Los estudiantes chilenos están en una posición ambigua: se oponen a una educación mercantilizada pero son parte constitutiva de ese mercado y se benefician de él. Como argumentó hace mucho el sociólogo estadounidense Gerhard Lenski, la ambigüedad mueve a la acción en mucho mayor medida que la consistencia (sea en la parte superior o inferior de la estructura social). En Uruguay, el crecimiento mucho más gradual de la matrícula universitaria, en el marco de un sistema estatal y gratuito, evitó estos dolores de parto y permitió a los estudiantes preocuparse por aspectos más ligados a la calidad y características de la educación que reciben (además de la participación en la política universitaria, con un peso mayor que el de sus pares chilenos).

La otra pieza importante de esta situación es la pésima o nula relación de los estudiantes chilenos con la política institucional. Chile tiene una de las mayores brechas de participación electoral por edad del mundo: mientras que la mayoría de los chilenos maduros votan, sólo una minoría de los jóvenes lo hace.

A eso se suman los mayores vínculos informales y orgánicos de los partidos uruguayos (en particular el Frente Amplio) con los jóvenes y en particular con los estudiantes. Eso no ocurre en Chile, donde los partidos, que en algún momento contaron con dirigentes en los centros estudiantiles, van desapareciendo salvo contadas excepciones (caso de la derechista Unión Democrática Independiente en el movimiento gremial de la Universidad Católica). Y los líderes estudiantiles que llegaron al Parlamento en 2013 (Gabriel Boric, Giorgio Jackson, Camila Vallejo) son tildados de “vendidos” por muchos militantes.

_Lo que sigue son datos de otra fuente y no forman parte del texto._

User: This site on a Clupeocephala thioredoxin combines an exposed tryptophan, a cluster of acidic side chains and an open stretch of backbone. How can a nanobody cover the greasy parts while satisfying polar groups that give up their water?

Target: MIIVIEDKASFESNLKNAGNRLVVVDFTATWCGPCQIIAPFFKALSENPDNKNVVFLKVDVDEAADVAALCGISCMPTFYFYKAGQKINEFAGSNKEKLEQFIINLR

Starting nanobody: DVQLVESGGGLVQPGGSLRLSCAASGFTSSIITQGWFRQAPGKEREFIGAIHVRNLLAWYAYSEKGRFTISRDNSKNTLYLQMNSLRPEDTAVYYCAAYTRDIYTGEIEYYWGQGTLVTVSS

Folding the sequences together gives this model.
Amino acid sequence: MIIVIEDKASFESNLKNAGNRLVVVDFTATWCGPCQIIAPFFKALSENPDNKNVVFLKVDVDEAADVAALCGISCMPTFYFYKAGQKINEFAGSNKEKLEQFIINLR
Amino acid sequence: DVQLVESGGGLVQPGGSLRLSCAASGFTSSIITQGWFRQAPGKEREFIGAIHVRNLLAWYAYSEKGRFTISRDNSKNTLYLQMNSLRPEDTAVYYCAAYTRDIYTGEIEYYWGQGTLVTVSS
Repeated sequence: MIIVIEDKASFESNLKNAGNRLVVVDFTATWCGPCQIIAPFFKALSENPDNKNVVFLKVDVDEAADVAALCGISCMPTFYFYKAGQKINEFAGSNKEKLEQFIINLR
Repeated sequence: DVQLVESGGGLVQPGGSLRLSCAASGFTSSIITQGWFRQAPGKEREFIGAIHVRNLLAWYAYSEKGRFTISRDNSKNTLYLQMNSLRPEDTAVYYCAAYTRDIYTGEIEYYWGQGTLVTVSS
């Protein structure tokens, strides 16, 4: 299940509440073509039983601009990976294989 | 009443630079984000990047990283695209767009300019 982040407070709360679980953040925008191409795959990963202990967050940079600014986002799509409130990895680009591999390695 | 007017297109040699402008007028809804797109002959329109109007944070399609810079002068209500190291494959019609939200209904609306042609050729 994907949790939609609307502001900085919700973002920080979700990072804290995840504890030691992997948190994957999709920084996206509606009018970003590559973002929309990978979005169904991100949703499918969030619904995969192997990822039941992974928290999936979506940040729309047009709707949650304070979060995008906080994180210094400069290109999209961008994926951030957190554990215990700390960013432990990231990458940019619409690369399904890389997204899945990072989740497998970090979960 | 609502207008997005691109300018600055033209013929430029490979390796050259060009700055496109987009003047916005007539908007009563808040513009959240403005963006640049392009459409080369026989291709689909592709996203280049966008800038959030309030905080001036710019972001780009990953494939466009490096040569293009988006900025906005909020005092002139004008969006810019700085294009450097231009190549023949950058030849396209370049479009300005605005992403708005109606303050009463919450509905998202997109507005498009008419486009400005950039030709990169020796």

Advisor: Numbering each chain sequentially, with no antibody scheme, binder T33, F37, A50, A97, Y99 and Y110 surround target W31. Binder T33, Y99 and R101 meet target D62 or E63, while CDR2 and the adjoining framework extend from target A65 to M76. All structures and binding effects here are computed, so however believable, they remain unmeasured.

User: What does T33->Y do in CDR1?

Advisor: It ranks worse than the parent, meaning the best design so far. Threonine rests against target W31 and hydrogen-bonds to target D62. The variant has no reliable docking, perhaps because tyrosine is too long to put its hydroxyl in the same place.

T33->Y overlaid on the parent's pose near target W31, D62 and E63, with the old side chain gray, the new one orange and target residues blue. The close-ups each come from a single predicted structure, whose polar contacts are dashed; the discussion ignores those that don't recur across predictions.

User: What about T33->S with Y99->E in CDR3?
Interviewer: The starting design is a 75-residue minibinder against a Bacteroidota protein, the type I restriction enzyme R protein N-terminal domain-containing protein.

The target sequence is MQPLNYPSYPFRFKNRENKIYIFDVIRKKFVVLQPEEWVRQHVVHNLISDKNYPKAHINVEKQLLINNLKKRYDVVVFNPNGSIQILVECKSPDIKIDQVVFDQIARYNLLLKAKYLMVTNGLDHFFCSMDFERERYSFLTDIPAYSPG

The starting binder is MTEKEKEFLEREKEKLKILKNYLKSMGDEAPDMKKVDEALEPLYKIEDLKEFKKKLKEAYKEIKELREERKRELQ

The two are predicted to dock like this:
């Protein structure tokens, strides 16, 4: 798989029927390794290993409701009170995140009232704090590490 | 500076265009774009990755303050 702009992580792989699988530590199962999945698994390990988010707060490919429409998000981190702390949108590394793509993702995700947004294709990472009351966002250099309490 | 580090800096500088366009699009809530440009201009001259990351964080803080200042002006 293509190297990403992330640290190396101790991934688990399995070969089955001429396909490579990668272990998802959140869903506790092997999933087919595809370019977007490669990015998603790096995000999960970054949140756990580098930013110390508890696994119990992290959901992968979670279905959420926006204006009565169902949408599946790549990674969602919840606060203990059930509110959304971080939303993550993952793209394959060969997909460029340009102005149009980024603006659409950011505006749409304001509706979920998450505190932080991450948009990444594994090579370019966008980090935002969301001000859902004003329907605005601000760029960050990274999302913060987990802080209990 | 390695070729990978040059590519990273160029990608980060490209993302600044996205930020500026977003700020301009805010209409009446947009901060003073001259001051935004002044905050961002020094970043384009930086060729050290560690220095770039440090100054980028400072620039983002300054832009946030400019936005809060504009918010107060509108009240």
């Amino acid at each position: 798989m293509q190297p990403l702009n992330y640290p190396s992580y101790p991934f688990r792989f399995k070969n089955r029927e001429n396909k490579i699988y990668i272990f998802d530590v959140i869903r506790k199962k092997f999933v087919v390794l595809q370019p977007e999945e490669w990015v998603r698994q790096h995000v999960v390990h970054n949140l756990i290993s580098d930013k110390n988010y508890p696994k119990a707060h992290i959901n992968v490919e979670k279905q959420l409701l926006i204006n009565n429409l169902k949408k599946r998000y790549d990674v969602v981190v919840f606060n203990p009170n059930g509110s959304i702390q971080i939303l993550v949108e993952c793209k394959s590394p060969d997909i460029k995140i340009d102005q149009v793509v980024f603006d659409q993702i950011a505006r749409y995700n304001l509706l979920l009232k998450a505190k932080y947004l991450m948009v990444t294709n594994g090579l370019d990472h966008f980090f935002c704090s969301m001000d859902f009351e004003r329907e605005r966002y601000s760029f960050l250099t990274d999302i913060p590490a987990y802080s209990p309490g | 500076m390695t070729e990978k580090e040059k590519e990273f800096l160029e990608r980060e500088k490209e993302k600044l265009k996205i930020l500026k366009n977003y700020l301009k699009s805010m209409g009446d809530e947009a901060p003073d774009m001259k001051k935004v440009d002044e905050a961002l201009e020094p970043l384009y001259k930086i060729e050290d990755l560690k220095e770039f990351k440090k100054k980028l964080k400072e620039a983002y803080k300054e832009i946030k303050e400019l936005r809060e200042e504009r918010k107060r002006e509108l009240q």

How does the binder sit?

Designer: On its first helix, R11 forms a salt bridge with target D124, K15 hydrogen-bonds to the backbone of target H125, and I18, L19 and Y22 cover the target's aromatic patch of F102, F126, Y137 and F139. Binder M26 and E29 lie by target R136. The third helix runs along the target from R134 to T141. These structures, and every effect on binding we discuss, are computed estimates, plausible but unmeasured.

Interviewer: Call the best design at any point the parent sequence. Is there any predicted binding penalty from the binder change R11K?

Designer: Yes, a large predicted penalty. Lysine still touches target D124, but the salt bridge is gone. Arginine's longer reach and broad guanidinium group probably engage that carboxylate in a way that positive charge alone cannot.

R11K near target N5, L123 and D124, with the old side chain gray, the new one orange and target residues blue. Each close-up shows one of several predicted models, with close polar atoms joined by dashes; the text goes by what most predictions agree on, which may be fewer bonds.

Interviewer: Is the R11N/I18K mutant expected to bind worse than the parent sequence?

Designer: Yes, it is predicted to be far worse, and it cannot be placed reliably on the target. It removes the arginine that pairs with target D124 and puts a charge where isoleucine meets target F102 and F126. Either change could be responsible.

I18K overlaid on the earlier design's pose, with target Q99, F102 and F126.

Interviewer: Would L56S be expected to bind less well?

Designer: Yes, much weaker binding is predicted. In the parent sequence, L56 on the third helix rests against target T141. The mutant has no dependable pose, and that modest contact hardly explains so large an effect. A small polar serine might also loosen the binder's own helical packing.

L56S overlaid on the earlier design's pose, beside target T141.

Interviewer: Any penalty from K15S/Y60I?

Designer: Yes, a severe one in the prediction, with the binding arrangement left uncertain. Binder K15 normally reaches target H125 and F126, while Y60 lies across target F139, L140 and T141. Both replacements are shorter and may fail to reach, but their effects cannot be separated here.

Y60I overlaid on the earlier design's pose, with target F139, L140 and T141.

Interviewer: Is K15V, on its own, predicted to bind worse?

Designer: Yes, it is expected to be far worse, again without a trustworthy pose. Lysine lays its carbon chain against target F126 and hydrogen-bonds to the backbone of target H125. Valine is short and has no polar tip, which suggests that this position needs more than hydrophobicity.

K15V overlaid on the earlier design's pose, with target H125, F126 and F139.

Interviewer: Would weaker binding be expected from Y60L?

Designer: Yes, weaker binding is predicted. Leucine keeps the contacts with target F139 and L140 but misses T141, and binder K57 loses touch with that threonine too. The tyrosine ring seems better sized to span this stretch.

La ironía es que, a pesar de la desconexión entre el movimiento estudiantil chileno y la política institucional, la agenda del gobierno actual de Michelle Bachelet sería posiblemente otra de no haber existido las movilizaciones de 2011-2012. En un inusitado “giro a la izquierda”, Bachelet está impulsando una agenda de reformas (tributaria, constitucional y educativa) aparentemente en sintonía con las demandas de aquel movimiento. Varios activistas tuvieron su cuarto de hora como asesores del ministro de Educación, y las consignas de los estudiantes movilizados (“educación pública, gratuita y de calidad”) fueron un mantra en la boca de varios políticos oficialistas. ¿Cómo puede influir a tal punto en la política institucional un movimiento de escasos vínculos con los partidos y cuyos integrantes casi no votan? No lo sé, pero seguro que para encontrar una respuesta no hay que mirar a Uruguay.

Una versión previa de esta columna fue publicada en el blog Razones y Personas.